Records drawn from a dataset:
/---

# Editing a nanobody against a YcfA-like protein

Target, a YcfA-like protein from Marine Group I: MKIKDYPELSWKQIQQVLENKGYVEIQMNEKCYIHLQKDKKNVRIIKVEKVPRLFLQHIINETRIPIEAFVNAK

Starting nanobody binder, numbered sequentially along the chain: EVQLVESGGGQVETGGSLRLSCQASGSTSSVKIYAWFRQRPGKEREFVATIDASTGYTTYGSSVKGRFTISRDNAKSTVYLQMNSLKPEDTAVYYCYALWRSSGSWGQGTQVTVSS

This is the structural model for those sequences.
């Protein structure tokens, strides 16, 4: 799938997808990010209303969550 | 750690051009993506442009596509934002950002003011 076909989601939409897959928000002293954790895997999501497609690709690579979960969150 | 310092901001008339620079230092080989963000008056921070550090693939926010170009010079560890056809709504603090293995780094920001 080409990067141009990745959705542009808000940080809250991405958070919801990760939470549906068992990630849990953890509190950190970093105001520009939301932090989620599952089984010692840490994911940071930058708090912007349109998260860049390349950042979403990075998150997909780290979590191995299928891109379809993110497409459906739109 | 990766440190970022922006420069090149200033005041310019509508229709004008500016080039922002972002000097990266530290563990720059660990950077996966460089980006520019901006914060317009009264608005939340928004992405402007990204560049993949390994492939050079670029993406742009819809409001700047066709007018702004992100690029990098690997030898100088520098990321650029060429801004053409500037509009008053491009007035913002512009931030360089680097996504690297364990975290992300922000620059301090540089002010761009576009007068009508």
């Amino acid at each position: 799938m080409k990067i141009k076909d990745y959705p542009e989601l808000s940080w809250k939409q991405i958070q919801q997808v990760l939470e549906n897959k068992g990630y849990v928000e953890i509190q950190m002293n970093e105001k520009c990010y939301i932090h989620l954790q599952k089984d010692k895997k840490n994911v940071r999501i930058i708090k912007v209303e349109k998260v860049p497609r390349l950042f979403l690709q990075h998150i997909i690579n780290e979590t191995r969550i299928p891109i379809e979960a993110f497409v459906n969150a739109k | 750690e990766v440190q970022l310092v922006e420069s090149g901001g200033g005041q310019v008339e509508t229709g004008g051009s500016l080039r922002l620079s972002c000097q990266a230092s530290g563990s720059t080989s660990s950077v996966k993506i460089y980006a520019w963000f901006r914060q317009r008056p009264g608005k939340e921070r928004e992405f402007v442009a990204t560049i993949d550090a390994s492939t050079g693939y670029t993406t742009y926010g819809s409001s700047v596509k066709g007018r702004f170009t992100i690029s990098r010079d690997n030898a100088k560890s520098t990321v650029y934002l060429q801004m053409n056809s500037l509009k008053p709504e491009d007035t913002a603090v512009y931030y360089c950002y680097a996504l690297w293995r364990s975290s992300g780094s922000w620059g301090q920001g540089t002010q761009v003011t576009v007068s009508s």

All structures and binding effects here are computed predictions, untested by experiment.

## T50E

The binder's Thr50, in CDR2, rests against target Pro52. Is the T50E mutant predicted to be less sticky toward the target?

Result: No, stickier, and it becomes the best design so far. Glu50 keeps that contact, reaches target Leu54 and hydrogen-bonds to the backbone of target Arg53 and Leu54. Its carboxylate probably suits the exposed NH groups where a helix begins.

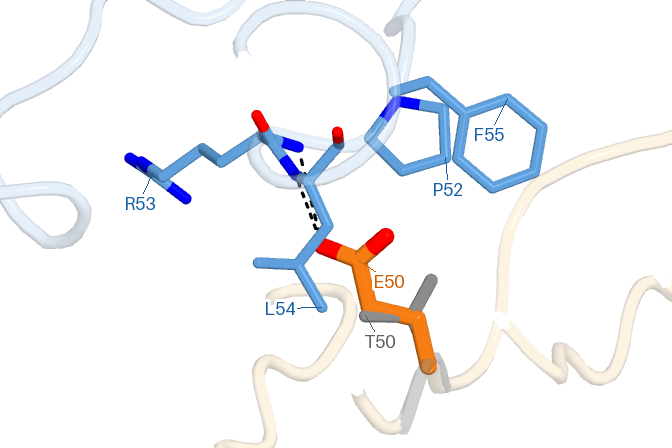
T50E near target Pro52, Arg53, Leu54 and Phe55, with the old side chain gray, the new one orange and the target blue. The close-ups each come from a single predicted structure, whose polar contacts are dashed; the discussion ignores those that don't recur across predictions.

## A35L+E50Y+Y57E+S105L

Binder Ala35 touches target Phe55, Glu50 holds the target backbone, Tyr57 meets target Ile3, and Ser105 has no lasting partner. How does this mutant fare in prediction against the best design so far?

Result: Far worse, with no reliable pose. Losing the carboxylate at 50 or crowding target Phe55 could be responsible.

\---

What is expected:
Go through the data above and return each line containing the string "that".

Exercise solution:
Result: No, stickier, and it becomes the best design so far. Glu50 keeps that contact, reaches target Leu54 and hydrogen-bonds to the backbone of target Arg53 and Leu54. Its carboxylate probably suits the exposed NH groups where a helix begins.
T50E near target Pro52, Arg53, Leu54 and Phe55, with the old side chain gray, the new one orange and the target blue. The close-ups each come from a single predicted structure, whose polar contacts are dashed; the discussion ignores those that don't recur across predictions.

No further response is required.